Data for processing:

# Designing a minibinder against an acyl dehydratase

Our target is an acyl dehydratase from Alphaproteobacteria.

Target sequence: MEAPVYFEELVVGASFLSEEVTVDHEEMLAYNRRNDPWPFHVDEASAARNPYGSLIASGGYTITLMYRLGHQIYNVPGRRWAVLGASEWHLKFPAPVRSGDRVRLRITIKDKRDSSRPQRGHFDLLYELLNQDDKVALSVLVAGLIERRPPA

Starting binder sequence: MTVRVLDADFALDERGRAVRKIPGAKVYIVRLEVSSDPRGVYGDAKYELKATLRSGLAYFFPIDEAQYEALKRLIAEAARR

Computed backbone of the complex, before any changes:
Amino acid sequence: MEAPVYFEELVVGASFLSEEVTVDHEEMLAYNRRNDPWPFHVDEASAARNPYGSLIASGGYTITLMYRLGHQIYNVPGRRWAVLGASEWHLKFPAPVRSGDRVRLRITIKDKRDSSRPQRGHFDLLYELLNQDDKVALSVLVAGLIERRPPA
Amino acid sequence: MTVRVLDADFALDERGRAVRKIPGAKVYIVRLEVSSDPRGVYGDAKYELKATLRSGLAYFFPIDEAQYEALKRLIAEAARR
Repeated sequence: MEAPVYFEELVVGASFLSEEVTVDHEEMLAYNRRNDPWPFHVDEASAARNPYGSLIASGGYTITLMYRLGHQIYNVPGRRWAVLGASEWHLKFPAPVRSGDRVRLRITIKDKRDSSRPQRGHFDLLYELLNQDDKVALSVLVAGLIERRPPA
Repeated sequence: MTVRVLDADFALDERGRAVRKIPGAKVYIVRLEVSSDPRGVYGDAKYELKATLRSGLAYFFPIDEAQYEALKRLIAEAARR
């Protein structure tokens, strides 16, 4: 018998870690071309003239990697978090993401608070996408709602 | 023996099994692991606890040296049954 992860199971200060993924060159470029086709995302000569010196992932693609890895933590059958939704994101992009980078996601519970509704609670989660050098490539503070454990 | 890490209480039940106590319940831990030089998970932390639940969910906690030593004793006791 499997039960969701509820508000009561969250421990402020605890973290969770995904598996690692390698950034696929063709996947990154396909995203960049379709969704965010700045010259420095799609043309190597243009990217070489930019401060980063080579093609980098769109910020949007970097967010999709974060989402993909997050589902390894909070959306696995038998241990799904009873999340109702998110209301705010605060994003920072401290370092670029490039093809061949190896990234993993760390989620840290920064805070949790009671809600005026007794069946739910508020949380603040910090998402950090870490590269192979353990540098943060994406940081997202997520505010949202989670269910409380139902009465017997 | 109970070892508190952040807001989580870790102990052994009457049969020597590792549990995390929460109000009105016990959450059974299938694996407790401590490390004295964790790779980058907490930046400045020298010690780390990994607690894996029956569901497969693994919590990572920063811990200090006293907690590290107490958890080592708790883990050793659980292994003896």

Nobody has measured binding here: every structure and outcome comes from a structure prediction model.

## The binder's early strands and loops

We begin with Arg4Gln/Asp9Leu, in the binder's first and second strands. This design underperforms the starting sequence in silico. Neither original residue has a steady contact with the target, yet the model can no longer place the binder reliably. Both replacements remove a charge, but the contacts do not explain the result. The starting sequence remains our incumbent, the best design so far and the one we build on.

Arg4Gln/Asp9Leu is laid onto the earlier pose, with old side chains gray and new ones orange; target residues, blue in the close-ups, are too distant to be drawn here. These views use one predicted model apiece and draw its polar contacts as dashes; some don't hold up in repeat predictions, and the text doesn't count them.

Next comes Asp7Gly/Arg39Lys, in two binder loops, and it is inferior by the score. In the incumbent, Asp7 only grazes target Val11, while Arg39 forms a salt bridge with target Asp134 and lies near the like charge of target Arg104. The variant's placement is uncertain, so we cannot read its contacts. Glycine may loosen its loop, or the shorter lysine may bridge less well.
---
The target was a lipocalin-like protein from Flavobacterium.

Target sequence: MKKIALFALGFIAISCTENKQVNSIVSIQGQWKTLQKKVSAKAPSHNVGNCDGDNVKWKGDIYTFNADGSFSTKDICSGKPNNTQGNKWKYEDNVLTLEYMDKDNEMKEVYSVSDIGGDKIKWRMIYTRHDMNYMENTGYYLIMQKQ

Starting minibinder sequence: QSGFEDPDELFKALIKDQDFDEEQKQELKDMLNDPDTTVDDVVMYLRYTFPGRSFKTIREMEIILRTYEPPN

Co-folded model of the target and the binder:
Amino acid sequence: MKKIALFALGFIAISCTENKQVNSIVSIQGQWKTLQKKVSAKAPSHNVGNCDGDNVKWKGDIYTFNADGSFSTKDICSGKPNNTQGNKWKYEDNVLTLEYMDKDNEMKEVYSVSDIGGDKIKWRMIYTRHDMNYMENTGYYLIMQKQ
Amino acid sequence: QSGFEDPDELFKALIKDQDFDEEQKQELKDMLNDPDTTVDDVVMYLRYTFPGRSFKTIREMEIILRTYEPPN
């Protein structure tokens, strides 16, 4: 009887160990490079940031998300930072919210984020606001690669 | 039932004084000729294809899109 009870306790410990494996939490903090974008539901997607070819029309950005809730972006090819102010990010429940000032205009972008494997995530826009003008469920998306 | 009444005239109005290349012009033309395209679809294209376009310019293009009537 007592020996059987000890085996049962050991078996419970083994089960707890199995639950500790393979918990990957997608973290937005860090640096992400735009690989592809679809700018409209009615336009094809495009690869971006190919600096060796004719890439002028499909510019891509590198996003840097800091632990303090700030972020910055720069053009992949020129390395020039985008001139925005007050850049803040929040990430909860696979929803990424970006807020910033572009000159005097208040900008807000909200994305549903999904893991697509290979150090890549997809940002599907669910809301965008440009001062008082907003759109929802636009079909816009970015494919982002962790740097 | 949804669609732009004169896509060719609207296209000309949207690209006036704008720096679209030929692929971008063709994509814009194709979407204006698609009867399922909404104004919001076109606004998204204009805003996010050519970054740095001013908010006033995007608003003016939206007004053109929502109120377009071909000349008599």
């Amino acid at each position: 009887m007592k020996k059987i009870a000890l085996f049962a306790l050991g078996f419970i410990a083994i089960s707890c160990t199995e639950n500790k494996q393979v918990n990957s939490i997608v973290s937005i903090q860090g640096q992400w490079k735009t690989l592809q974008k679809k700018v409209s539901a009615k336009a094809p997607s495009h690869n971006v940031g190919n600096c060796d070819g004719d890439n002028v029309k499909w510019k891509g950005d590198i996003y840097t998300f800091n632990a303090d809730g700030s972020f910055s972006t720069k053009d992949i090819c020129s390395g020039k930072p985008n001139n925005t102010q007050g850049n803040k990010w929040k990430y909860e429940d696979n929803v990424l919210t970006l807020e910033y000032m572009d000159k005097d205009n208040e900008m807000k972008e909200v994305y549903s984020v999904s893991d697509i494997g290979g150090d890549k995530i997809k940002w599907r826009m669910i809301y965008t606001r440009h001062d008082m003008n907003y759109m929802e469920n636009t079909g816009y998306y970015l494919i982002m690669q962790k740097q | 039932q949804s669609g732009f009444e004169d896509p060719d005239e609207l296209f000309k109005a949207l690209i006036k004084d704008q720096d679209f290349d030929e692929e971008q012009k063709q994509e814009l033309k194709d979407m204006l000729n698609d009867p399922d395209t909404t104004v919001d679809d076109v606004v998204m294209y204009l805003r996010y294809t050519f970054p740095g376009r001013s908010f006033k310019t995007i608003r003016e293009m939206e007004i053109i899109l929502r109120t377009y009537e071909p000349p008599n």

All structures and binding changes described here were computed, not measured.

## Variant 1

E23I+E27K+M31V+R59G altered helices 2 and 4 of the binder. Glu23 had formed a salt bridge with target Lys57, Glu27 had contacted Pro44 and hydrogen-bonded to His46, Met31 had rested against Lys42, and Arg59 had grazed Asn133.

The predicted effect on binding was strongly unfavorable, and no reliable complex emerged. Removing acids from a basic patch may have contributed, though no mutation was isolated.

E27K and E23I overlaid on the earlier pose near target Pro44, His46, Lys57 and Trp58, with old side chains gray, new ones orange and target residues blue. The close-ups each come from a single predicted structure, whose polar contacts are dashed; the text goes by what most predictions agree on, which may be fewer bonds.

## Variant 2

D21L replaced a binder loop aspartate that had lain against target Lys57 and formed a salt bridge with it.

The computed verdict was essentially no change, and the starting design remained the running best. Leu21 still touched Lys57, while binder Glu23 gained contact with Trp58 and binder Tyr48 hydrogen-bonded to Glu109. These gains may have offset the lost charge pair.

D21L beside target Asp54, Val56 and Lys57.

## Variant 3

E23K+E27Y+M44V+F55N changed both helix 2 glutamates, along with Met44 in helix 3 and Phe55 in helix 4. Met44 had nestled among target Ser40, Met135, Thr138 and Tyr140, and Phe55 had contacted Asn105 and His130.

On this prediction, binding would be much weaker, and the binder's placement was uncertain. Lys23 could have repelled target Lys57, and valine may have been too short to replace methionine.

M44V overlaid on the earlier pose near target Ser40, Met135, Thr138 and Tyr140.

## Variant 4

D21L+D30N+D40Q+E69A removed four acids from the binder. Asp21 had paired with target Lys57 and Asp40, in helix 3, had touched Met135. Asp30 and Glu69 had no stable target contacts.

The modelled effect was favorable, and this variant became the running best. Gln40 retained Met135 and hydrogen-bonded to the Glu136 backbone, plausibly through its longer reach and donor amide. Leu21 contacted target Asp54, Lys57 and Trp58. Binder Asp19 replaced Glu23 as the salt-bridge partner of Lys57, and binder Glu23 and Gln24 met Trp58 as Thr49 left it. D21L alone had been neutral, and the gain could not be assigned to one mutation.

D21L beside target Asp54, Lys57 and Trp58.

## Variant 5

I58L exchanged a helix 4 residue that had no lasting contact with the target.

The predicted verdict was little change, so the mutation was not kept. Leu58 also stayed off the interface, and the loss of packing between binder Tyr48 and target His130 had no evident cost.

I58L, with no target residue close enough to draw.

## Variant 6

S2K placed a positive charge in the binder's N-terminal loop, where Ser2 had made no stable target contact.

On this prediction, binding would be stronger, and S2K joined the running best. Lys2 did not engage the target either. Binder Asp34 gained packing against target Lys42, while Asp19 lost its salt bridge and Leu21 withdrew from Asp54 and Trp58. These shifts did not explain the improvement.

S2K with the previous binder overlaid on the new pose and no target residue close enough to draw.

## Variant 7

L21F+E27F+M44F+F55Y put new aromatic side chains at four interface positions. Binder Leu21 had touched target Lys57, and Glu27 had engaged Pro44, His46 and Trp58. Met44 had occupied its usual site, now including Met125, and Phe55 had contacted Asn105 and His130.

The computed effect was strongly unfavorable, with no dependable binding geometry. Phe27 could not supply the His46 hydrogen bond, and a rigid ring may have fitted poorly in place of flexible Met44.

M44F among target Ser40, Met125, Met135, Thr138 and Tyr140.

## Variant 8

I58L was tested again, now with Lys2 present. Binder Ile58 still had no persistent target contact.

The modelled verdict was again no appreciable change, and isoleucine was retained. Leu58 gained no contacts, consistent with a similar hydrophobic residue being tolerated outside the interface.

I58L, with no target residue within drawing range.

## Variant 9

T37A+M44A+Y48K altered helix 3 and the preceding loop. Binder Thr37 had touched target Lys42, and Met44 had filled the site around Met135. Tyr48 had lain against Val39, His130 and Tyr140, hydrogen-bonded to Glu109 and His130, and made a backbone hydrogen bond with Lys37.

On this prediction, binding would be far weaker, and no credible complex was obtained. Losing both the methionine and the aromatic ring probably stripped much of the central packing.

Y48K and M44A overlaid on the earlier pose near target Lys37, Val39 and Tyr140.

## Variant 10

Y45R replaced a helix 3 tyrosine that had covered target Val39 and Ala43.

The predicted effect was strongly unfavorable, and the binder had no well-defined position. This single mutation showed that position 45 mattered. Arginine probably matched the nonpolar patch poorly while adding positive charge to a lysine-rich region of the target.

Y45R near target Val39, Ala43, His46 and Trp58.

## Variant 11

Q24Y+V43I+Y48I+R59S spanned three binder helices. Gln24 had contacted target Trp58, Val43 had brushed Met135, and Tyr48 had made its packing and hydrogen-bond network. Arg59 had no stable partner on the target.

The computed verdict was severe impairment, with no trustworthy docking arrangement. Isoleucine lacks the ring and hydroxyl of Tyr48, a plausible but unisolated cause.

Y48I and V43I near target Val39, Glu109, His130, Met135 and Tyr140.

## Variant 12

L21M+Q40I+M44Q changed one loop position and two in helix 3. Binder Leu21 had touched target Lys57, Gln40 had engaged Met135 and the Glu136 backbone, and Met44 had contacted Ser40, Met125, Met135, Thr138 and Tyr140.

What to produce: Scan the records above for the lines holding "I58L was tested" and "Q24Y+V43I+Y48I+R59S spanned three". Transcribe those two and every line between them word for word, and no others.

Output below:
I58L was tested again, now with Lys2 present. Binder Ile58 still had no persistent target contact.

The modelled verdict was again no appreciable change, and isoleucine was retained. Leu58 gained no contacts, consistent with a similar hydrophobic residue being tolerated outside the interface.

I58L, with no target residue within drawing range.

## Variant 9

T37A+M44A+Y48K altered helix 3 and the preceding loop. Binder Thr37 had touched target Lys42, and Met44 had filled the site around Met135. Tyr48 had lain against Val39, His130 and Tyr140, hydrogen-bonded to Glu109 and His130, and made a backbone hydrogen bond with Lys37.

On this prediction, binding would be far weaker, and no credible complex was obtained. Losing both the methionine and the aromatic ring probably stripped much of the central packing.

Y48K and M44A overlaid on the earlier pose near target Lys37, Val39 and Tyr140.

## Variant 10

Y45R replaced a helix 3 tyrosine that had covered target Val39 and Ala43.

The predicted effect was strongly unfavorable, and the binder had no well-defined position. This single mutation showed that position 45 mattered. Arginine probably matched the nonpolar patch poorly while adding positive charge to a lysine-rich region of the target.

Y45R near target Val39, Ala43, His46 and Trp58.

## Variant 11

Q24Y+V43I+Y48I+R59S spanned three binder helices. Gln24 had contacted target Trp58, Val43 had brushed Met135, and Tyr48 had made its packing and hydrogen-bond network. Arg59 had no stable partner on the target.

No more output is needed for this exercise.